Korean scientists publishing in Nature were able to increase the stability of vitamin C, a powerful antioxidant, using a short, engineered DNA molecule called an aptamer. The result improved various aspects of brain aging in naturally aged mice [1].
The unstable antioxidant
Oxidative stress is one of the most harmful age-related processes. In particular, it damages the cardiovascular system, including microvasculature in the brain, leading to increased neuroinflammation and age-related neurodegeneration [2].
Vitamin C is a powerful antioxidant, but it’s relatively unstable, being quickly degraded in the body. Aptamers are short single-stranded molecules of DNA or RNA that bind to a specific target, including small molecules. The aptamer that this paper’s authors developed, Aptamin® C320, forms a complex with vitamin C, preventing its oxidation.

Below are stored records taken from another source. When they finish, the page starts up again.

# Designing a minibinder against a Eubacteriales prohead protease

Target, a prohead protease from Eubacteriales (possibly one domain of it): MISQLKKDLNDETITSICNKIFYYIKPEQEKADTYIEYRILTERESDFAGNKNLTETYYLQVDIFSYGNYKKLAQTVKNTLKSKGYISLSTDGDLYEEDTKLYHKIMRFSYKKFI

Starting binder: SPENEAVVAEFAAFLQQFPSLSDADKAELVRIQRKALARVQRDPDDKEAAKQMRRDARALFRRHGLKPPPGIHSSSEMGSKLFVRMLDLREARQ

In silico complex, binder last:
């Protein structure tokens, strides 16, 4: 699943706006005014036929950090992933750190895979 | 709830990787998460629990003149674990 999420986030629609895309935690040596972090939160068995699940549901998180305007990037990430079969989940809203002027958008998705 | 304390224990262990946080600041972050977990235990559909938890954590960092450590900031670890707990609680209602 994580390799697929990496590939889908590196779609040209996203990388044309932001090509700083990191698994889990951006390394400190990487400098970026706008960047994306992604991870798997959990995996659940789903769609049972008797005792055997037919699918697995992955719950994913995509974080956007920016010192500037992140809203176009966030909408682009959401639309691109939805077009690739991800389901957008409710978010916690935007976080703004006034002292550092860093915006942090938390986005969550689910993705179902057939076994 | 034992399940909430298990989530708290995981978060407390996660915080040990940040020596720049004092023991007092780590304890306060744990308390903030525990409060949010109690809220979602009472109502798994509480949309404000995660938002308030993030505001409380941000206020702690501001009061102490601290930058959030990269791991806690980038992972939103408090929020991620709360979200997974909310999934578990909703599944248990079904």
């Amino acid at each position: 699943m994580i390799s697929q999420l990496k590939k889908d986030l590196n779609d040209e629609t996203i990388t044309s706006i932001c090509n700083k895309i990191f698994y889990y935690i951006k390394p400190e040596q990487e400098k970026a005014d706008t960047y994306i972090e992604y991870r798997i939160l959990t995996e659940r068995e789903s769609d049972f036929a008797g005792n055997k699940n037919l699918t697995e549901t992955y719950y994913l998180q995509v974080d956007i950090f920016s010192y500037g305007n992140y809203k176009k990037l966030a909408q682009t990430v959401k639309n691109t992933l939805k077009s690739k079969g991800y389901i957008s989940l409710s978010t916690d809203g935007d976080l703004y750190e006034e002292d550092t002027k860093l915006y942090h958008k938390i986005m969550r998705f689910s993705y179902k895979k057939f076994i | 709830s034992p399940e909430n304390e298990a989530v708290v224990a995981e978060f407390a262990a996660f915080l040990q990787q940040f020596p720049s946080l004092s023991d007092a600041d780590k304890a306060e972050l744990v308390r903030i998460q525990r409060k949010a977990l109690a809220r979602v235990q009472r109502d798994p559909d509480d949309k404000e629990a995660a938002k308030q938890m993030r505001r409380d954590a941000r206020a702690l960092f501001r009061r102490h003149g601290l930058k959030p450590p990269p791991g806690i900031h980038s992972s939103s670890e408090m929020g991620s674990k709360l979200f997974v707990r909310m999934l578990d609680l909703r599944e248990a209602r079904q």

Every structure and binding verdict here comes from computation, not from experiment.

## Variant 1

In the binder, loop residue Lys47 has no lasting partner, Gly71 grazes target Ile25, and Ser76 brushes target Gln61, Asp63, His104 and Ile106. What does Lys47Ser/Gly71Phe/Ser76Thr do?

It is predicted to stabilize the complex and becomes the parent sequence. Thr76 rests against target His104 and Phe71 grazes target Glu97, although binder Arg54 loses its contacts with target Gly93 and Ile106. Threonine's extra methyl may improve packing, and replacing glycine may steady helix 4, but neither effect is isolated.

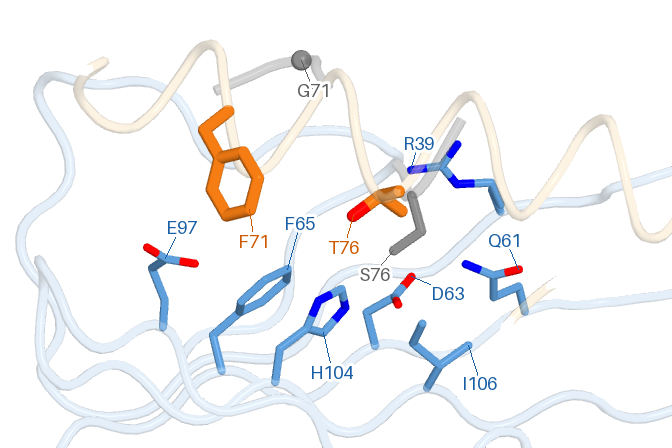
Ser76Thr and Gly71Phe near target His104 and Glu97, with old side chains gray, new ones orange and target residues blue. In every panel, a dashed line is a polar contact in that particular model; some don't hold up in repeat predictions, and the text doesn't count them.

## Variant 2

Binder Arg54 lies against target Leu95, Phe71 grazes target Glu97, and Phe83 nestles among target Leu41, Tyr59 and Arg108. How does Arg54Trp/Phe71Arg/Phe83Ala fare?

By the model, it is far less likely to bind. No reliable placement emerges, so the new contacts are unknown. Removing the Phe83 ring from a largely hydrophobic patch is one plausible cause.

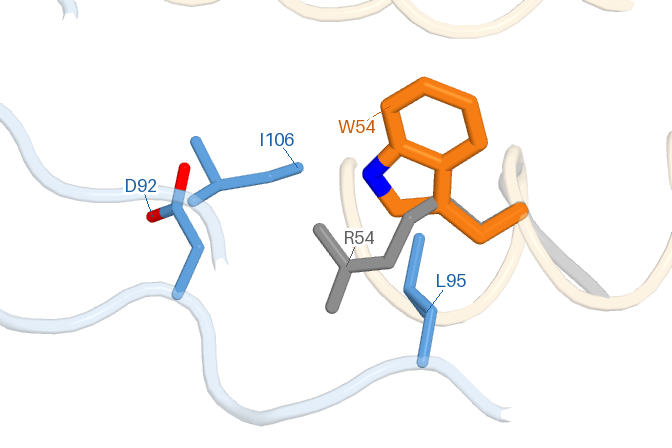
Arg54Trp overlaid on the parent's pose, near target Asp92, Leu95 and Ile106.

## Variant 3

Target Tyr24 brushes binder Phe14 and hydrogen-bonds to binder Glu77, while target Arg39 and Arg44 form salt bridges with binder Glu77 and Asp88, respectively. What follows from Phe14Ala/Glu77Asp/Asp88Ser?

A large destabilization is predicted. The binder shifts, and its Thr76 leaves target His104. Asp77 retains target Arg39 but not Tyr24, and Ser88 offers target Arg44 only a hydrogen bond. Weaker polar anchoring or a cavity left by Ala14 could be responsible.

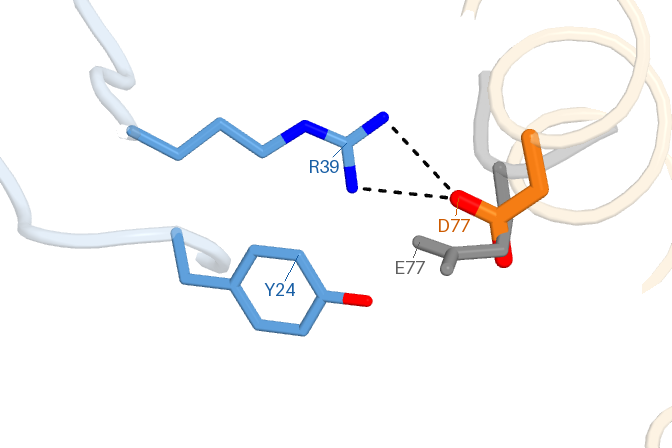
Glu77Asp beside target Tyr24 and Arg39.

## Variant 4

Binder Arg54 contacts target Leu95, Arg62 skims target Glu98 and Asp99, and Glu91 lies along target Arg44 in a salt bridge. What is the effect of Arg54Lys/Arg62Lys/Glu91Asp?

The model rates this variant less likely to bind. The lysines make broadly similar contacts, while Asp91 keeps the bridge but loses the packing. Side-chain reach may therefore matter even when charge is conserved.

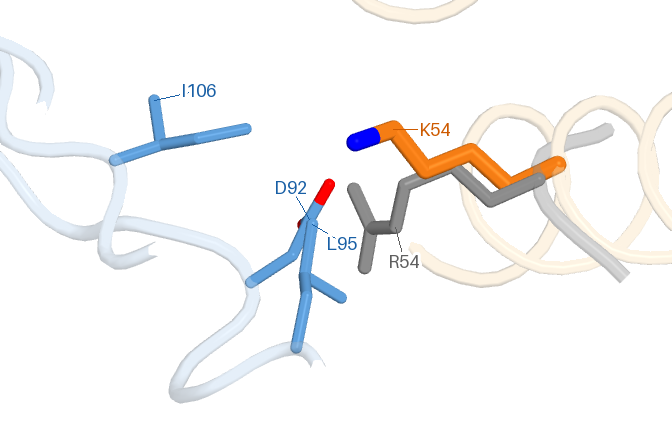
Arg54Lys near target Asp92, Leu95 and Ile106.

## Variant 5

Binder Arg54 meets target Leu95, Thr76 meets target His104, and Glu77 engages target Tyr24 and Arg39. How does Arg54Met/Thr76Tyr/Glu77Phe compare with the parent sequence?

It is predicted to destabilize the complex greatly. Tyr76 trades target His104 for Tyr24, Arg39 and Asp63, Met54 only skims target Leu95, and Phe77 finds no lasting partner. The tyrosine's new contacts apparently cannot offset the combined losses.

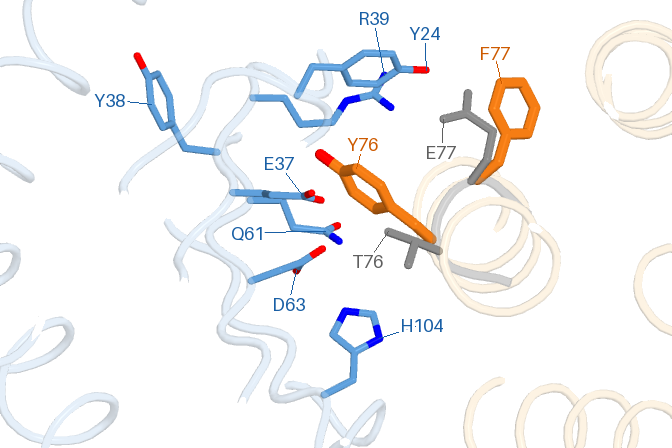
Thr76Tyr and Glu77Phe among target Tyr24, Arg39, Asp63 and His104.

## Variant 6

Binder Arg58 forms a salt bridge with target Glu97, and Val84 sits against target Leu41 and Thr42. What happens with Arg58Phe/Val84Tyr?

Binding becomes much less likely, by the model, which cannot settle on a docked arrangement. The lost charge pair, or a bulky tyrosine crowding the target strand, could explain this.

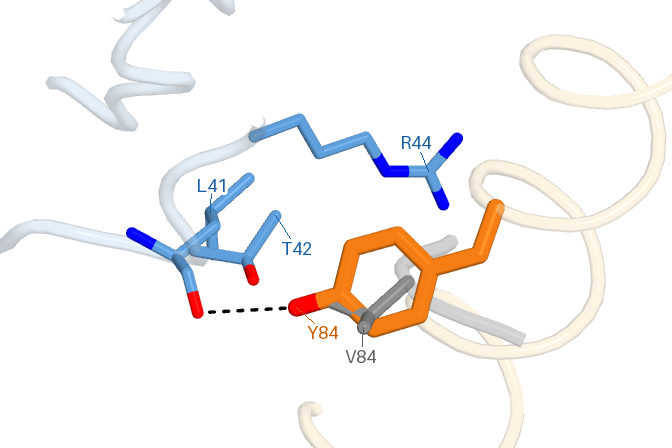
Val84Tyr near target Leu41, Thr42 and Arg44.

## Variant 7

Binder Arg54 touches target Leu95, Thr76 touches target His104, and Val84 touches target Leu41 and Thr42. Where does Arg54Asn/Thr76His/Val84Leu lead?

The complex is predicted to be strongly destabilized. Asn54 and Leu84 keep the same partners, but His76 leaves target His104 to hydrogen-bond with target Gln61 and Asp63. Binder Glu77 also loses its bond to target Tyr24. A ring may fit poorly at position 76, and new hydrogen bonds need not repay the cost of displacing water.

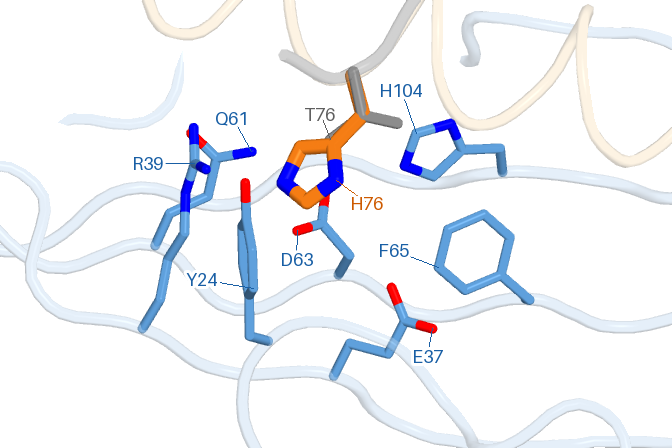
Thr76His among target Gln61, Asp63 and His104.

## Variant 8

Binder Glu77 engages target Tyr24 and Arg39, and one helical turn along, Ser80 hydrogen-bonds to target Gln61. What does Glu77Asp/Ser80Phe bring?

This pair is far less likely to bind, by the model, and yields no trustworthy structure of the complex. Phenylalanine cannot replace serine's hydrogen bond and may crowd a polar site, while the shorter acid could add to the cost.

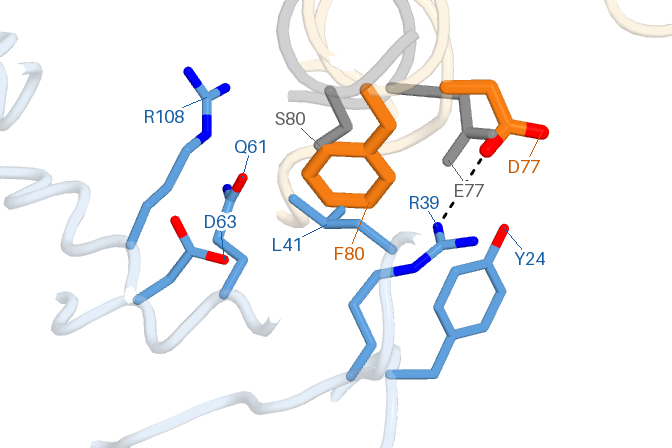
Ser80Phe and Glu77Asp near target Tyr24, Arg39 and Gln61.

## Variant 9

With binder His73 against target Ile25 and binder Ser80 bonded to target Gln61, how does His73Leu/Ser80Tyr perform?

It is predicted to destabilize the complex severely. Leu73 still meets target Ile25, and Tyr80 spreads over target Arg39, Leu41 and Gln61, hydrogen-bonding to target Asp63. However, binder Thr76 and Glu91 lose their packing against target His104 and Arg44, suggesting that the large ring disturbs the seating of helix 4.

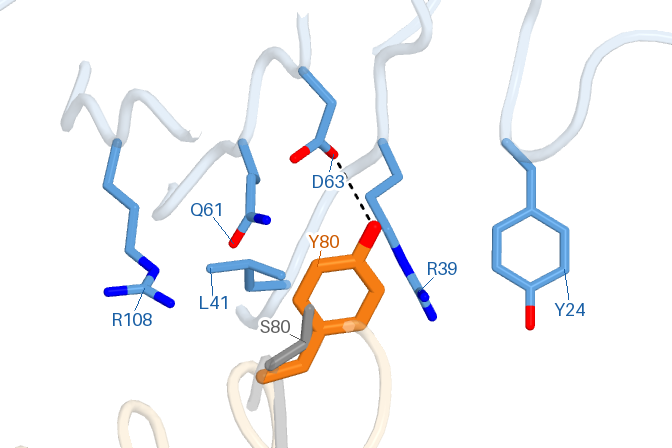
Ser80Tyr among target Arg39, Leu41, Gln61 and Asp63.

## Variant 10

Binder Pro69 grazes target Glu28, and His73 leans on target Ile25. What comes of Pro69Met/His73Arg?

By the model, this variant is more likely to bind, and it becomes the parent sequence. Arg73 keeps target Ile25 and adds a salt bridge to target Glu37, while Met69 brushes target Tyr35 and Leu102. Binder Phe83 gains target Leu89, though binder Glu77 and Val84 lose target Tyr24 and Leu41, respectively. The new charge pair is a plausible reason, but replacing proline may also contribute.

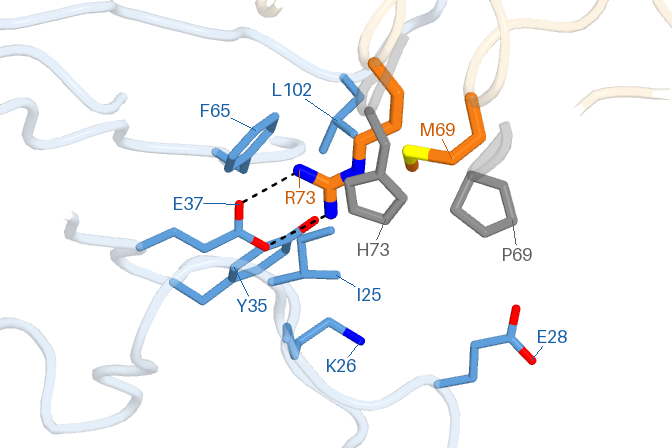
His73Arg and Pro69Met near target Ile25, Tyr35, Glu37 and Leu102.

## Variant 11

Improved cognitive function
The resulting aptamer-vitamin complex, NXP032, was given to aged mice for 8 weeks. At the end of the treatment, the researchers conducted two cognitive tests. In the passive avoidance test, mice with better memory and cognition are expected to spend more time (latency) before entering a part of the enclosure associated with previous negative experiences. In the Y maze test, cognitively normal rodents should prefer an unexplored maze arm to the one they have recently visited (alternation).
In both tests, old mice showed significant cognitive impairment compared to young controls. Both vitamin C and the aptamer alone produced some improvement (the latter probably by binding and enhancing vitamin C that was already present in the body), but unsurprisingly, NPX032 outperformed them, resulting in significant improvement almost to the level of young controls.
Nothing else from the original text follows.